● **Instructions for the task**:
What lines in the entries hold the string "complex"? List them.

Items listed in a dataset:
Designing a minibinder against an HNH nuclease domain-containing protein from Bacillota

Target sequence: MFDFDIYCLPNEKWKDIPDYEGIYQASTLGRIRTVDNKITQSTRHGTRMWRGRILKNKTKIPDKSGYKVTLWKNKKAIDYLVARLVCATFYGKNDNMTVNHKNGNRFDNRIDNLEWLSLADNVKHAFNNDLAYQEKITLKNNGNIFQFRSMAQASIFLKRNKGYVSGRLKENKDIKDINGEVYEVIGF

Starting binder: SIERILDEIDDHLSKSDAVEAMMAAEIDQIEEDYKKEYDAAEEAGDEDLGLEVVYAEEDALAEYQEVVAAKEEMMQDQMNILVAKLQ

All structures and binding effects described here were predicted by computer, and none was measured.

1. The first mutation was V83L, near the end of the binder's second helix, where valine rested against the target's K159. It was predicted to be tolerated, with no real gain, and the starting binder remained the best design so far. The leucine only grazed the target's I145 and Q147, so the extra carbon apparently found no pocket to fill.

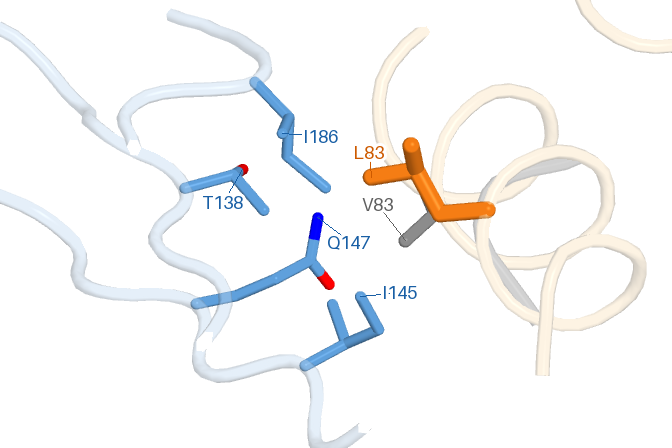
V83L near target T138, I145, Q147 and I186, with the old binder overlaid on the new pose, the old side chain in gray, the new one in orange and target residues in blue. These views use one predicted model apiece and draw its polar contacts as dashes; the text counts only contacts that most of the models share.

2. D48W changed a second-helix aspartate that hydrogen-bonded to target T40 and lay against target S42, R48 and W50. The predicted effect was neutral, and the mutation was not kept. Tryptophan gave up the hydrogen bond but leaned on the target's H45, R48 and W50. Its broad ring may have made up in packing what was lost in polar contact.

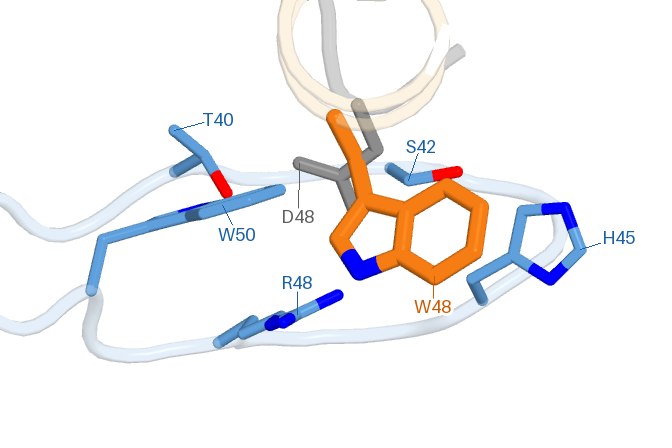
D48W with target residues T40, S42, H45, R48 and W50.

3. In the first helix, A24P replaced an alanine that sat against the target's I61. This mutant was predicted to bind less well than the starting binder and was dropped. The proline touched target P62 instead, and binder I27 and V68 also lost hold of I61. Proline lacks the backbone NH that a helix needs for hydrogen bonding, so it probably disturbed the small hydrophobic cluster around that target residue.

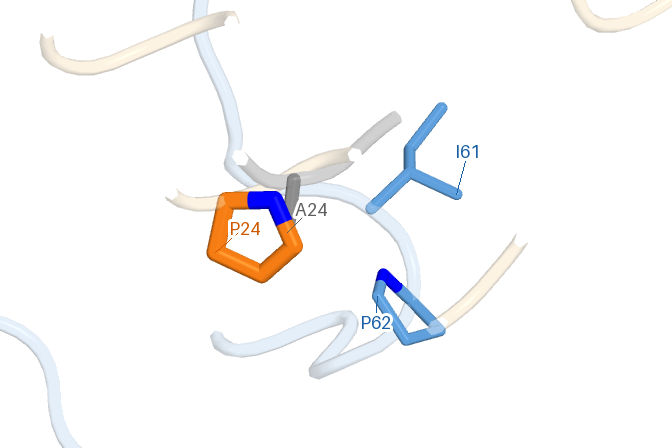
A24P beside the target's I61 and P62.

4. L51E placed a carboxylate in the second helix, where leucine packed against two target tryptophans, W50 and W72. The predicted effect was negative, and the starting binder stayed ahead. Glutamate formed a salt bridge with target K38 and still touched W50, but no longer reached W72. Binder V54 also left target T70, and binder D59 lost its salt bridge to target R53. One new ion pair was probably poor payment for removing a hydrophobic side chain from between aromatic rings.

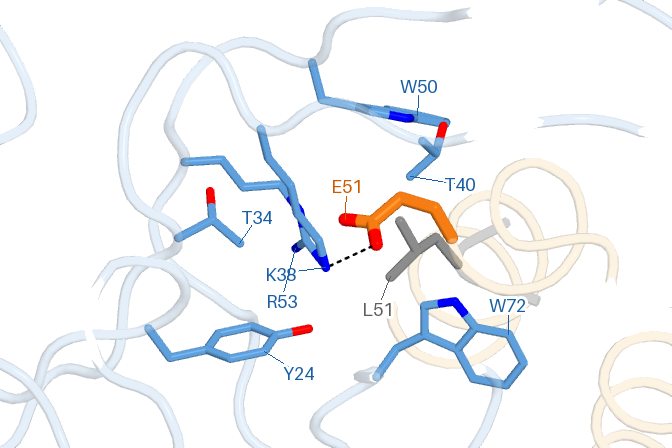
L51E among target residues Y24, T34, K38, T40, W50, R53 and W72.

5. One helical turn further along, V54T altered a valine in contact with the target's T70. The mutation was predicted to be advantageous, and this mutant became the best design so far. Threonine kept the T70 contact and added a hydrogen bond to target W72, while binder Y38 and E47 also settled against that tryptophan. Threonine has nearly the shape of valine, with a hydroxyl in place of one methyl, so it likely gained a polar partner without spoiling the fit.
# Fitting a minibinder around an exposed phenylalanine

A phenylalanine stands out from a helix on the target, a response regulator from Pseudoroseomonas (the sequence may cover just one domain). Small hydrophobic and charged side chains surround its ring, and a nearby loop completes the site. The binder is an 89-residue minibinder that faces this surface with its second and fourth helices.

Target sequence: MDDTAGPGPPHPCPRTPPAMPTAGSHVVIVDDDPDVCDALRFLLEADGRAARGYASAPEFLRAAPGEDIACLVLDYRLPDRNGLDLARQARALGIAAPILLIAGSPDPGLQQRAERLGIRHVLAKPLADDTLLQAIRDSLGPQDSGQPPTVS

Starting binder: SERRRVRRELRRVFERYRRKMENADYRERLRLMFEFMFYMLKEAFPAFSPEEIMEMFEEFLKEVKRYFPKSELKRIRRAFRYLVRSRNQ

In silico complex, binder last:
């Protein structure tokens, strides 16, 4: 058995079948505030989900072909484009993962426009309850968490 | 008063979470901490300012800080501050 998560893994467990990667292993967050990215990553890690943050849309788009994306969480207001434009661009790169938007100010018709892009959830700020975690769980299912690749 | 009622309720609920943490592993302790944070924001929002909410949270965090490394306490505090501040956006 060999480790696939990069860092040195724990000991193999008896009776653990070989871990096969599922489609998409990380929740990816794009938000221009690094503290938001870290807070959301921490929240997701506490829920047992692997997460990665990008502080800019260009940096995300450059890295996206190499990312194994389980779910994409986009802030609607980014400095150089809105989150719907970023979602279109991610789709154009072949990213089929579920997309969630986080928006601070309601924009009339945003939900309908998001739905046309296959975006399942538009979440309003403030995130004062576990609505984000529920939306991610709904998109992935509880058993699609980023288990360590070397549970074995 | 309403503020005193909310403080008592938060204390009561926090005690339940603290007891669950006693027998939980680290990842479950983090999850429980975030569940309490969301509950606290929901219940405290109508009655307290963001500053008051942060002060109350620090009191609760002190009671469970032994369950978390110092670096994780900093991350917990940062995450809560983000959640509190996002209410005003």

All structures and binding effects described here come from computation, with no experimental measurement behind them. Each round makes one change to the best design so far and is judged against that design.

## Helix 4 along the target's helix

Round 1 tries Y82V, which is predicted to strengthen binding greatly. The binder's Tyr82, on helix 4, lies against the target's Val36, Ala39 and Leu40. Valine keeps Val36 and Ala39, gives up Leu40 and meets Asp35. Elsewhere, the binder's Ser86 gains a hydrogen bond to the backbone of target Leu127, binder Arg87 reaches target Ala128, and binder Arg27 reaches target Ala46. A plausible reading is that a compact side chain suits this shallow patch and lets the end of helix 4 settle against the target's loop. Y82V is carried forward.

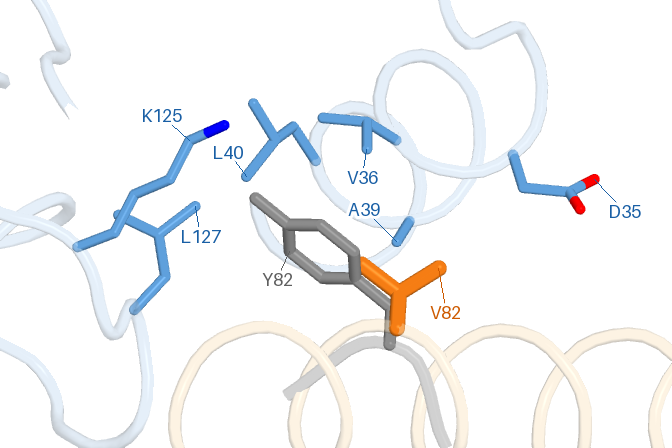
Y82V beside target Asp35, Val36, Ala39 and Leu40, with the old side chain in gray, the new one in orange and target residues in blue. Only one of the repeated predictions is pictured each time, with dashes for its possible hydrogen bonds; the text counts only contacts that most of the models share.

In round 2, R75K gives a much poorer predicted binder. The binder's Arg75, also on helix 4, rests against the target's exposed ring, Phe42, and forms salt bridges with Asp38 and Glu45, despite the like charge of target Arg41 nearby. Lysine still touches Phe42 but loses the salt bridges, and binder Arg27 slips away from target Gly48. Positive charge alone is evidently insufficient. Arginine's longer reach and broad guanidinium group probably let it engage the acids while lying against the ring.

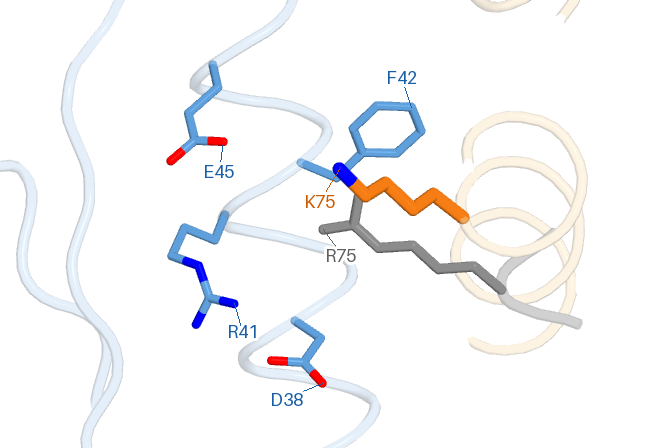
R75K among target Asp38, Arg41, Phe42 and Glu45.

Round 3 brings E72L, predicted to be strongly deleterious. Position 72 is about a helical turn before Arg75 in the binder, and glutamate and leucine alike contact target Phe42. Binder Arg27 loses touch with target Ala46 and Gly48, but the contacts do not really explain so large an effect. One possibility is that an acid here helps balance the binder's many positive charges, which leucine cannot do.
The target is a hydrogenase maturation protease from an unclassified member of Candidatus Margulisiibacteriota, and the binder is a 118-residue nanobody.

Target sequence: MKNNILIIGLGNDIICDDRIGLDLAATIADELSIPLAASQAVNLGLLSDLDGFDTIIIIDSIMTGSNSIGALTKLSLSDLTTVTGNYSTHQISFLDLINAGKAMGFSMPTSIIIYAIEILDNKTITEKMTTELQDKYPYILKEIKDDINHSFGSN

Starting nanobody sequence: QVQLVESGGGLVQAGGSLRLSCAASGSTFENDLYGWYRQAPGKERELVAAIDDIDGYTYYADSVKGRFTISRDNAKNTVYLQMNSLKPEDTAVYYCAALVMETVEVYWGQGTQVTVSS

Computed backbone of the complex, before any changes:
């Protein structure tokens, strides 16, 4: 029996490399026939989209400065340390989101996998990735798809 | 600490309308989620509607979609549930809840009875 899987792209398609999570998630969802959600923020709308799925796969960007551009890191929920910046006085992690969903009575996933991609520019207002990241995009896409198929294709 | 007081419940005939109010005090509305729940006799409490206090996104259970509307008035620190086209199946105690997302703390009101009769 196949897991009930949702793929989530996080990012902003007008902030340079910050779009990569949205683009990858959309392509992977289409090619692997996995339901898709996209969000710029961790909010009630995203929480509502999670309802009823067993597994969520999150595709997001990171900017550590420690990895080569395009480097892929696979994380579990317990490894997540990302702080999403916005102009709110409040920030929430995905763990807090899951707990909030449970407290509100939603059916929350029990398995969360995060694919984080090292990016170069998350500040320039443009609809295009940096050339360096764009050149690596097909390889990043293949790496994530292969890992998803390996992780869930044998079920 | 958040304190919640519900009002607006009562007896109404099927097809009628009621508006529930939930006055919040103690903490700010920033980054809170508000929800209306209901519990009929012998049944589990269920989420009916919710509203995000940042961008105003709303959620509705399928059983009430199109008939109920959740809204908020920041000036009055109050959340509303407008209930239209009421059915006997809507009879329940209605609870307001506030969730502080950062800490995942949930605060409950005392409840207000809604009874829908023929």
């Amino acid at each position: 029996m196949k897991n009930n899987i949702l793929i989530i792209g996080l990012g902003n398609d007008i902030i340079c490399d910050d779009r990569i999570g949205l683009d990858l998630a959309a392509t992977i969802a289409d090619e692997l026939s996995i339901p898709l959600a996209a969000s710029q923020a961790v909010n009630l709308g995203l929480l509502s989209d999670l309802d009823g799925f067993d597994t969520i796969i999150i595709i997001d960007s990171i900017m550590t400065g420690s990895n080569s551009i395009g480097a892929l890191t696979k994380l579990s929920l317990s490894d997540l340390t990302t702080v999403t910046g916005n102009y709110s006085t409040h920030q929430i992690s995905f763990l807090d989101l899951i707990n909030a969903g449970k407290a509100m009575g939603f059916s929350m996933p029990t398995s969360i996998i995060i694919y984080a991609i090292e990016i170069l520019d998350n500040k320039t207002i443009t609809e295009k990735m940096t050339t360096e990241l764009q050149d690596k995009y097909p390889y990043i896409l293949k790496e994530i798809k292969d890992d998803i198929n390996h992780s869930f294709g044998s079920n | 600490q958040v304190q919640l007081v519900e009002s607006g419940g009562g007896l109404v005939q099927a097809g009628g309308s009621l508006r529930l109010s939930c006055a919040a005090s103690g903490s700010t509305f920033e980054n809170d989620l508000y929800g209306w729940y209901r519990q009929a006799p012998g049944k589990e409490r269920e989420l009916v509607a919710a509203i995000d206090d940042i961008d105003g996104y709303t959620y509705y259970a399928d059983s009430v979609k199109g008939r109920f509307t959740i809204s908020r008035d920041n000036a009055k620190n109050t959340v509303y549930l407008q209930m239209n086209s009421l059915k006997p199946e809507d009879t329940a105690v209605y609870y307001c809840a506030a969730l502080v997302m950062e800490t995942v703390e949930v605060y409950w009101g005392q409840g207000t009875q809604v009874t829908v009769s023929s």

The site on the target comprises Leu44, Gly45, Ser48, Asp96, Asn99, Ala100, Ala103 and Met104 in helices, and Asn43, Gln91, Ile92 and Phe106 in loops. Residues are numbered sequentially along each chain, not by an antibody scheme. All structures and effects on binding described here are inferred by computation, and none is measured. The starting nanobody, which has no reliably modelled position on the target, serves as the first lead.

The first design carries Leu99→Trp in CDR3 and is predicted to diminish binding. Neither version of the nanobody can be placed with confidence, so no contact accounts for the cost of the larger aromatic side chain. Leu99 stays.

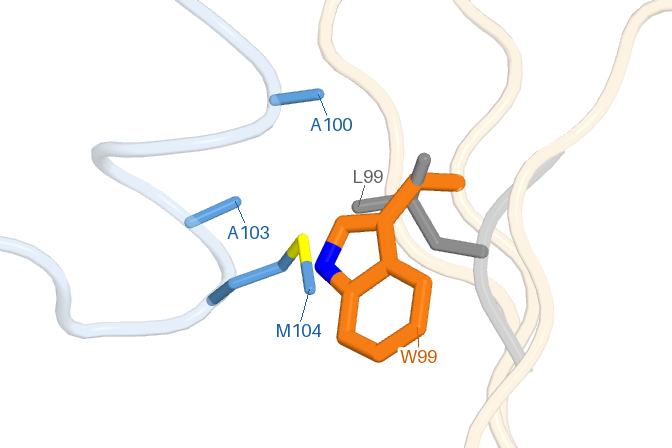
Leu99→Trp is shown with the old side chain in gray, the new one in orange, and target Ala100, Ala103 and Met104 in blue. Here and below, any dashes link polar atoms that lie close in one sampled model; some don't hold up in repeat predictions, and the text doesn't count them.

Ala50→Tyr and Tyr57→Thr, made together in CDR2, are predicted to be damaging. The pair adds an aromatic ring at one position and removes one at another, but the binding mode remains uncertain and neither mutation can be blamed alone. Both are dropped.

● **Your response**:
In silico complex, binder last:
Computed backbone of the complex, before any changes:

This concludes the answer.